## Records shown:
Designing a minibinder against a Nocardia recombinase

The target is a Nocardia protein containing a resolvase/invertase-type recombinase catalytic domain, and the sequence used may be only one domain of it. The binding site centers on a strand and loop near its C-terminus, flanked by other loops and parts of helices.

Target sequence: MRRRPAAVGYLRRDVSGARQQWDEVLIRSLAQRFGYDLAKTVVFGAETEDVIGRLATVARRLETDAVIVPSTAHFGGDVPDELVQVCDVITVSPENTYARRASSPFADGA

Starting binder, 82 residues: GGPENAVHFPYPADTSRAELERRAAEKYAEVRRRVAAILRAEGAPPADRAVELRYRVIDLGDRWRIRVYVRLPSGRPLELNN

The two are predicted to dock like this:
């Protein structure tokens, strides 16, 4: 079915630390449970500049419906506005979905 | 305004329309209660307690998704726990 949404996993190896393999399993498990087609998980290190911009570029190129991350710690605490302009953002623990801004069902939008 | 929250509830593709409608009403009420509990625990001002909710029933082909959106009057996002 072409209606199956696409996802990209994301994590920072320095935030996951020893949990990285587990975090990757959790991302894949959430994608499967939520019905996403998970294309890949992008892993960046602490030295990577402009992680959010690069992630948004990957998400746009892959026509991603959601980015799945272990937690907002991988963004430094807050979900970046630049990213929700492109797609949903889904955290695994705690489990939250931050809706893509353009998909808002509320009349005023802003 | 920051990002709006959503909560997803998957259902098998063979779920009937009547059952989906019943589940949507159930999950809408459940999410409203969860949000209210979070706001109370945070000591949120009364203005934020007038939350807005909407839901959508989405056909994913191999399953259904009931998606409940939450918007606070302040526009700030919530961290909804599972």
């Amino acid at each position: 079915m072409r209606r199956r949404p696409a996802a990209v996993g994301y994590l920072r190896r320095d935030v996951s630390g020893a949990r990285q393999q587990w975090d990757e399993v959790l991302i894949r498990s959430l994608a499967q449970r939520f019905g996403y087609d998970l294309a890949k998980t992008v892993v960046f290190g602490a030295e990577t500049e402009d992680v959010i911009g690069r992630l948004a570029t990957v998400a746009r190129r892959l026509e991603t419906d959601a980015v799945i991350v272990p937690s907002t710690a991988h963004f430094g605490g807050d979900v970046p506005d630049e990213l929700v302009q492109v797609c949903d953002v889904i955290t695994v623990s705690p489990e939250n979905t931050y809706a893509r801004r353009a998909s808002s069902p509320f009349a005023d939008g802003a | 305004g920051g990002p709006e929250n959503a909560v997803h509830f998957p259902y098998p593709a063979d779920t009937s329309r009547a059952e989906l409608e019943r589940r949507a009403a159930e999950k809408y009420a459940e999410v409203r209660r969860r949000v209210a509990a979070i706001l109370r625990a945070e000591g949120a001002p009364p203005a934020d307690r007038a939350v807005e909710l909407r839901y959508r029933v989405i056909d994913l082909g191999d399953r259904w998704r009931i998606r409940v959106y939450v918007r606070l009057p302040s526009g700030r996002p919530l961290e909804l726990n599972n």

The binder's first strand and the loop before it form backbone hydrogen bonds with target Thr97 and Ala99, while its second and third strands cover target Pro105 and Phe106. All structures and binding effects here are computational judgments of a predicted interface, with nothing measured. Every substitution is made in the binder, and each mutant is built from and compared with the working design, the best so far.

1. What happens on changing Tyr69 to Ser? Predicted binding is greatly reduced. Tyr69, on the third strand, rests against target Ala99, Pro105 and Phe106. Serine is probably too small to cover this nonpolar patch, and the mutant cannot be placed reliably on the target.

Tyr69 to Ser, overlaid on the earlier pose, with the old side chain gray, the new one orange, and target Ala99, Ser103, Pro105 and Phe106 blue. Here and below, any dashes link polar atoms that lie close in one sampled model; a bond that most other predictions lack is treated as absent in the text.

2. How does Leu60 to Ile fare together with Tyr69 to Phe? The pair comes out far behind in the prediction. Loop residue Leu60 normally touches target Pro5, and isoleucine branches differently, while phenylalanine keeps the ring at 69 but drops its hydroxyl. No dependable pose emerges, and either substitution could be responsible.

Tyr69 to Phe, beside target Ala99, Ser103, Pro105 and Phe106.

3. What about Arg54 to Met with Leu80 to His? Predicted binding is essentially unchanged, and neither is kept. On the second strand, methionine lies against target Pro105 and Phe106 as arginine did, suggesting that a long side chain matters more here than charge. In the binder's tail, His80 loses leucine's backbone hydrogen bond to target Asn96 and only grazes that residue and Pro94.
==
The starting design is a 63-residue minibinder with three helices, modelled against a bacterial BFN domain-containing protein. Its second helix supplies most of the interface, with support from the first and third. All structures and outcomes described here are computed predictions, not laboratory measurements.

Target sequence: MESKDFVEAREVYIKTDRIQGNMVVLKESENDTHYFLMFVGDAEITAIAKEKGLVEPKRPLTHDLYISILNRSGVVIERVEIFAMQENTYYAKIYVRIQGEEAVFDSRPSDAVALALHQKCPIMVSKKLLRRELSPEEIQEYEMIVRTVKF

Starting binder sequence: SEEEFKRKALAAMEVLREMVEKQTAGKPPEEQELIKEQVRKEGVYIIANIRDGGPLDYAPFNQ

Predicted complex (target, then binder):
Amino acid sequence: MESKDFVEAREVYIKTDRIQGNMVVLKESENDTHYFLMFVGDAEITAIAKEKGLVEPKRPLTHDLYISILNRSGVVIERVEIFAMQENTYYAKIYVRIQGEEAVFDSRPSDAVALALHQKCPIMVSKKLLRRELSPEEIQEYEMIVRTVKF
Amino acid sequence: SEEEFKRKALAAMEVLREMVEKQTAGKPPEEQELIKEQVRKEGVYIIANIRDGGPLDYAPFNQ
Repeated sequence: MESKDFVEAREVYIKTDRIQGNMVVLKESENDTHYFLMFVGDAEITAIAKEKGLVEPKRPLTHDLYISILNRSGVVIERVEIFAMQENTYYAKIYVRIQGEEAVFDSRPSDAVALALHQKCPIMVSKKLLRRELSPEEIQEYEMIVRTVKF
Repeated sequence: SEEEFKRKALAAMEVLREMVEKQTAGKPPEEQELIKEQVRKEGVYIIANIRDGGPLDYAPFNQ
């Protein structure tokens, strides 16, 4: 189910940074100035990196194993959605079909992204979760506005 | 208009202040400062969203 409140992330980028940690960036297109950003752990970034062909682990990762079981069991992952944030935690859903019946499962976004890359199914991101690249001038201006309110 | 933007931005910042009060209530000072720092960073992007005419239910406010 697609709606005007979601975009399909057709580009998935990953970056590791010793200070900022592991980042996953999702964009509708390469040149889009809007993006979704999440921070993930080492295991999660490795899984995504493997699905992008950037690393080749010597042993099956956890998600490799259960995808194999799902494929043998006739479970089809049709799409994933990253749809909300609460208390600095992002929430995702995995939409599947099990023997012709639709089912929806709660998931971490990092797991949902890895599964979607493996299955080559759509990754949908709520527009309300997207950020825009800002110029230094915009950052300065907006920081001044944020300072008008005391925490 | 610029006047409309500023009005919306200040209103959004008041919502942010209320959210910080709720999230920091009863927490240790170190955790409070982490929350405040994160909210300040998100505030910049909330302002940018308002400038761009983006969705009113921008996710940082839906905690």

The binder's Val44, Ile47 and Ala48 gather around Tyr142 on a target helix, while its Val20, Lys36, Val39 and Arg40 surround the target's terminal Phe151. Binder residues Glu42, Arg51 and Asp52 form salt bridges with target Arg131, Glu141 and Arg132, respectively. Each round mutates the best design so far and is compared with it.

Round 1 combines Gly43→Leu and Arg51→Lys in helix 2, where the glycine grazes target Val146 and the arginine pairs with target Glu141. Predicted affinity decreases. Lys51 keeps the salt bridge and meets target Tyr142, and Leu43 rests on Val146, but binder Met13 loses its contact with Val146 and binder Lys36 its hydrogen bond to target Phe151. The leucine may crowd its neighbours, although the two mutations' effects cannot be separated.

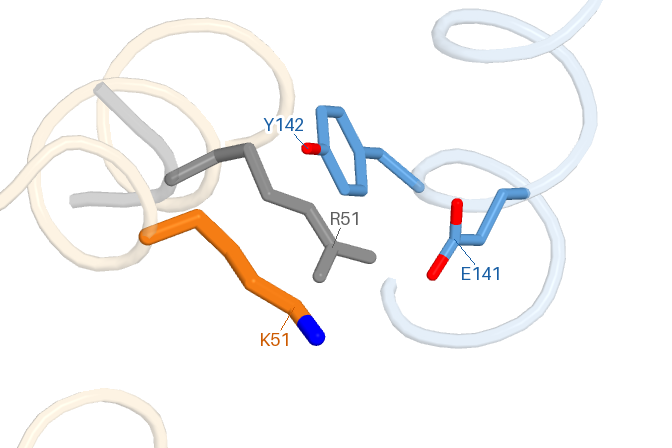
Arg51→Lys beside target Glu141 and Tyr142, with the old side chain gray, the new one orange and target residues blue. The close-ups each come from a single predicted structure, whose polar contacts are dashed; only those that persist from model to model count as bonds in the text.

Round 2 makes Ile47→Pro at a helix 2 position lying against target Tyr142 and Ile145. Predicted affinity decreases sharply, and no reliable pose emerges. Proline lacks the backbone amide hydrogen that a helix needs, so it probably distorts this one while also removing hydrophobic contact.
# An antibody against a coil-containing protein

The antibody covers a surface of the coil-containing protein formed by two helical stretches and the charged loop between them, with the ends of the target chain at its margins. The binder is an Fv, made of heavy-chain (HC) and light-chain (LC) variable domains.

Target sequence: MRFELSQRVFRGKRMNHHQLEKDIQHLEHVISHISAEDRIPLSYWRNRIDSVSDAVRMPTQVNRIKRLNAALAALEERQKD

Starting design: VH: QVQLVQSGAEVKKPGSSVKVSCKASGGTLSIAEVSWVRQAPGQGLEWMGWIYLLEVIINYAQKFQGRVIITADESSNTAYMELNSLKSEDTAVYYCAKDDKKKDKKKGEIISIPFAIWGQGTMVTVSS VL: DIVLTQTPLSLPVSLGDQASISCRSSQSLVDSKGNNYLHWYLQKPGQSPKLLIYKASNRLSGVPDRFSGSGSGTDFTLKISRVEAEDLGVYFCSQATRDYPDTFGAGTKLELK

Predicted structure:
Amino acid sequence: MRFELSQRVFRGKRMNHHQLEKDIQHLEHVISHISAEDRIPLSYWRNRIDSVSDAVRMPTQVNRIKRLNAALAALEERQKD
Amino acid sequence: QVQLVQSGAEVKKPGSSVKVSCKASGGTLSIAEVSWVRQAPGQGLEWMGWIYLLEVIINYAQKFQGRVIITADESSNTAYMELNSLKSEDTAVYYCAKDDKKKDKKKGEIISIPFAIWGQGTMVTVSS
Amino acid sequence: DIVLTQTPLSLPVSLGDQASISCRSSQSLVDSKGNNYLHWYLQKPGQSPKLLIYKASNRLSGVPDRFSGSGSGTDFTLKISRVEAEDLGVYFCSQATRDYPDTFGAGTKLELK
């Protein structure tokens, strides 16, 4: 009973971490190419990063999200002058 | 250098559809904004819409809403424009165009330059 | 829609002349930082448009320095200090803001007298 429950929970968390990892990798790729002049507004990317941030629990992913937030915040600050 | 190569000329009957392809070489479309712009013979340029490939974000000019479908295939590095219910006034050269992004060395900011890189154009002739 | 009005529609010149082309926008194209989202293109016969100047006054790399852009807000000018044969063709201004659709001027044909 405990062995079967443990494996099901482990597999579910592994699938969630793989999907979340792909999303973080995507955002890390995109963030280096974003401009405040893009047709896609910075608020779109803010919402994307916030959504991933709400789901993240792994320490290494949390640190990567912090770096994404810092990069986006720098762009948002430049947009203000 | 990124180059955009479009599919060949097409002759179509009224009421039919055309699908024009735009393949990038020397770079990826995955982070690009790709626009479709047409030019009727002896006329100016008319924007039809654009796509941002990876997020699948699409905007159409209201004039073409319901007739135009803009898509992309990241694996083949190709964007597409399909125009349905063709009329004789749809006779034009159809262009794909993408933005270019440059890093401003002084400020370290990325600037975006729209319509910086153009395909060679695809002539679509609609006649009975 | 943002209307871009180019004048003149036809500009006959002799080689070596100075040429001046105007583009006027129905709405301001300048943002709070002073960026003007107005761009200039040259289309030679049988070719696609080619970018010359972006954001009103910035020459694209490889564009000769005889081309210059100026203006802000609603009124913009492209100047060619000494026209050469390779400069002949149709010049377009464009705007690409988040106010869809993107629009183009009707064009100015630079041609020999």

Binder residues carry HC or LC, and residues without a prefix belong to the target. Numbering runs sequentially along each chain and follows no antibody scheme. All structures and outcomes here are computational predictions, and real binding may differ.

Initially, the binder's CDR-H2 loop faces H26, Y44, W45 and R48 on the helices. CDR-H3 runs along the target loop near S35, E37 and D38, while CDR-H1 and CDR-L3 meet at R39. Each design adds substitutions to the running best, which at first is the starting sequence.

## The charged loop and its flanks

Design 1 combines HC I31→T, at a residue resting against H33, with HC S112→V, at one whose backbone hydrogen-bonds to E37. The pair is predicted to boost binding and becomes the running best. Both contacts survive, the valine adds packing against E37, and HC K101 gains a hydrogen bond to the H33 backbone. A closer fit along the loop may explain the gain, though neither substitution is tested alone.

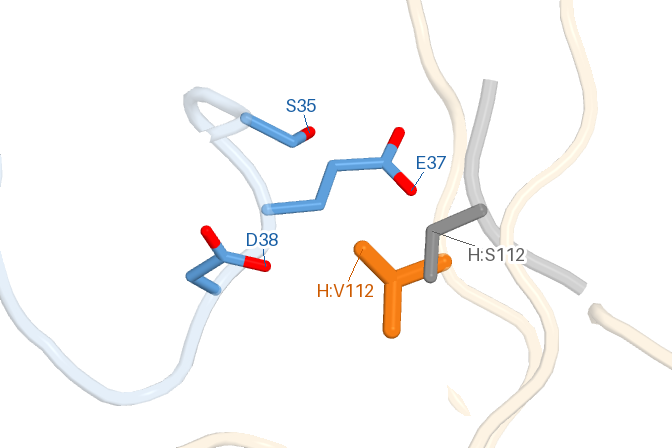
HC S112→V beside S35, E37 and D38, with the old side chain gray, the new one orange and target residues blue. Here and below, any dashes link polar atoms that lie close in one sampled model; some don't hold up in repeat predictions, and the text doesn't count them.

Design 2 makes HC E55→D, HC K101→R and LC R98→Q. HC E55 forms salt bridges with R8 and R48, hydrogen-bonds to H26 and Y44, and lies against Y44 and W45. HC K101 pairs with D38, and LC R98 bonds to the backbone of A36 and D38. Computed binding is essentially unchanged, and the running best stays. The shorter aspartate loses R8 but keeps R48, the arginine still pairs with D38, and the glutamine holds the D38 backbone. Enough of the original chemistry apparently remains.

## Your goal:
Copy out each line of the data containing the string "adds".

## Solved exercise:
Initially, the binder's CDR-H2 loop faces H26, Y44, W45 and R48 on the helices. CDR-H3 runs along the target loop near S35, E37 and D38, while CDR-H1 and CDR-L3 meet at R39. Each design adds substitutions to the running best, which at first is the starting sequence.
Design 1 combines HC I31→T, at a residue resting against H33, with HC S112→V, at one whose backbone hydrogen-bonds to E37. The pair is predicted to boost binding and becomes the running best. Both contacts survive, the valine adds packing against E37, and HC K101 gains a hydrogen bond to the H33 backbone. A closer fit along the loop may explain the gain, though neither substitution is tested alone.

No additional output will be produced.